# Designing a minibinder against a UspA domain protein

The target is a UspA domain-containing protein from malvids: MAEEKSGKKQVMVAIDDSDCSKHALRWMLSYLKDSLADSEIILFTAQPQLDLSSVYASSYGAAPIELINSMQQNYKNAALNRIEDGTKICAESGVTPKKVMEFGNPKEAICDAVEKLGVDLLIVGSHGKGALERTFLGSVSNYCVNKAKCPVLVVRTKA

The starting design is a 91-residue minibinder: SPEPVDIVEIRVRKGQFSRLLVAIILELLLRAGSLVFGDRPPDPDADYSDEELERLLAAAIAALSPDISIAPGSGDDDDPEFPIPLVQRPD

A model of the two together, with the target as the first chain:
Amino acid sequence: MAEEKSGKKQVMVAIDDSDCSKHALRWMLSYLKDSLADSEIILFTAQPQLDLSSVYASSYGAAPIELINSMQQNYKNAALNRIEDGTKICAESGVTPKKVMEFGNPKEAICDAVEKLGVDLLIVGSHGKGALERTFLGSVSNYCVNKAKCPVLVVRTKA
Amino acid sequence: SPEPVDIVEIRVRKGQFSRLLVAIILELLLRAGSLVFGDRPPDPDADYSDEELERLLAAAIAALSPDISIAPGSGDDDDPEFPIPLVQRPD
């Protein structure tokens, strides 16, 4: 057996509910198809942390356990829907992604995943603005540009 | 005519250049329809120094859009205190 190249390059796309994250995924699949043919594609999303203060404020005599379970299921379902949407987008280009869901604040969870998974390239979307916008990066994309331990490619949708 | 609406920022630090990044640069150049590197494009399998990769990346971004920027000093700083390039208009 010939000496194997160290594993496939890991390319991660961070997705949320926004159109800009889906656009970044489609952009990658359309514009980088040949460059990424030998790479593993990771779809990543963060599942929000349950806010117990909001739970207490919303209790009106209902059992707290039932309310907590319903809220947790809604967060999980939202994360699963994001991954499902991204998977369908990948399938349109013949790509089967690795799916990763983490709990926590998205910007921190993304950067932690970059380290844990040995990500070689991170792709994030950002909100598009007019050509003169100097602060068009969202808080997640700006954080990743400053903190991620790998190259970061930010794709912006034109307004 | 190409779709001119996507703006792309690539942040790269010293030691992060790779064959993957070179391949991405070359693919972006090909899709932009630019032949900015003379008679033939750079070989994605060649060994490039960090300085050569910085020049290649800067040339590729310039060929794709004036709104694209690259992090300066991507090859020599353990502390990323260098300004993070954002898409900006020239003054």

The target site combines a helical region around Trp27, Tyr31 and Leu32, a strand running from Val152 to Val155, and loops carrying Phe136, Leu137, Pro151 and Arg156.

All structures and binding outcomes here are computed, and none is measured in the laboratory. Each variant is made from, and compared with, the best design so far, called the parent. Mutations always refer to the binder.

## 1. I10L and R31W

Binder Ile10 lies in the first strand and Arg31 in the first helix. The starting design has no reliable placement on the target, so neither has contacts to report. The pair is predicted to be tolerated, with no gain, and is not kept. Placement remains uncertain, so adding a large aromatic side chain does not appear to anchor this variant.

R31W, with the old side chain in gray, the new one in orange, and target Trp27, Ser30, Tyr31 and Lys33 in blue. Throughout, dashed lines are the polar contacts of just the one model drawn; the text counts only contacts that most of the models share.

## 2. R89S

=-=-=

_INSTRUCTIONS TO FOLLOW_
Beginning with the line above that contains "The target is", copy each line exactly up to and including the line that contains "A model of the", and go no further.

_EXERCISE RESULT_
The target is a UspA domain-containing protein from malvids: MAEEKSGKKQVMVAIDDSDCSKHALRWMLSYLKDSLADSEIILFTAQPQLDLSSVYASSYGAAPIELINSMQQNYKNAALNRIEDGTKICAESGVTPKKVMEFGNPKEAICDAVEKLGVDLLIVGSHGKGALERTFLGSVSNYCVNKAKCPVLVVRTKA

The starting design is a 91-residue minibinder: SPEPVDIVEIRVRKGQFSRLLVAIILELLLRAGSLVFGDRPPDPDADYSDEELERLLAAAIAALSPDISIAPGSGDDDDPEFPIPLVQRPD

A model of the two together, with the target as the first chain:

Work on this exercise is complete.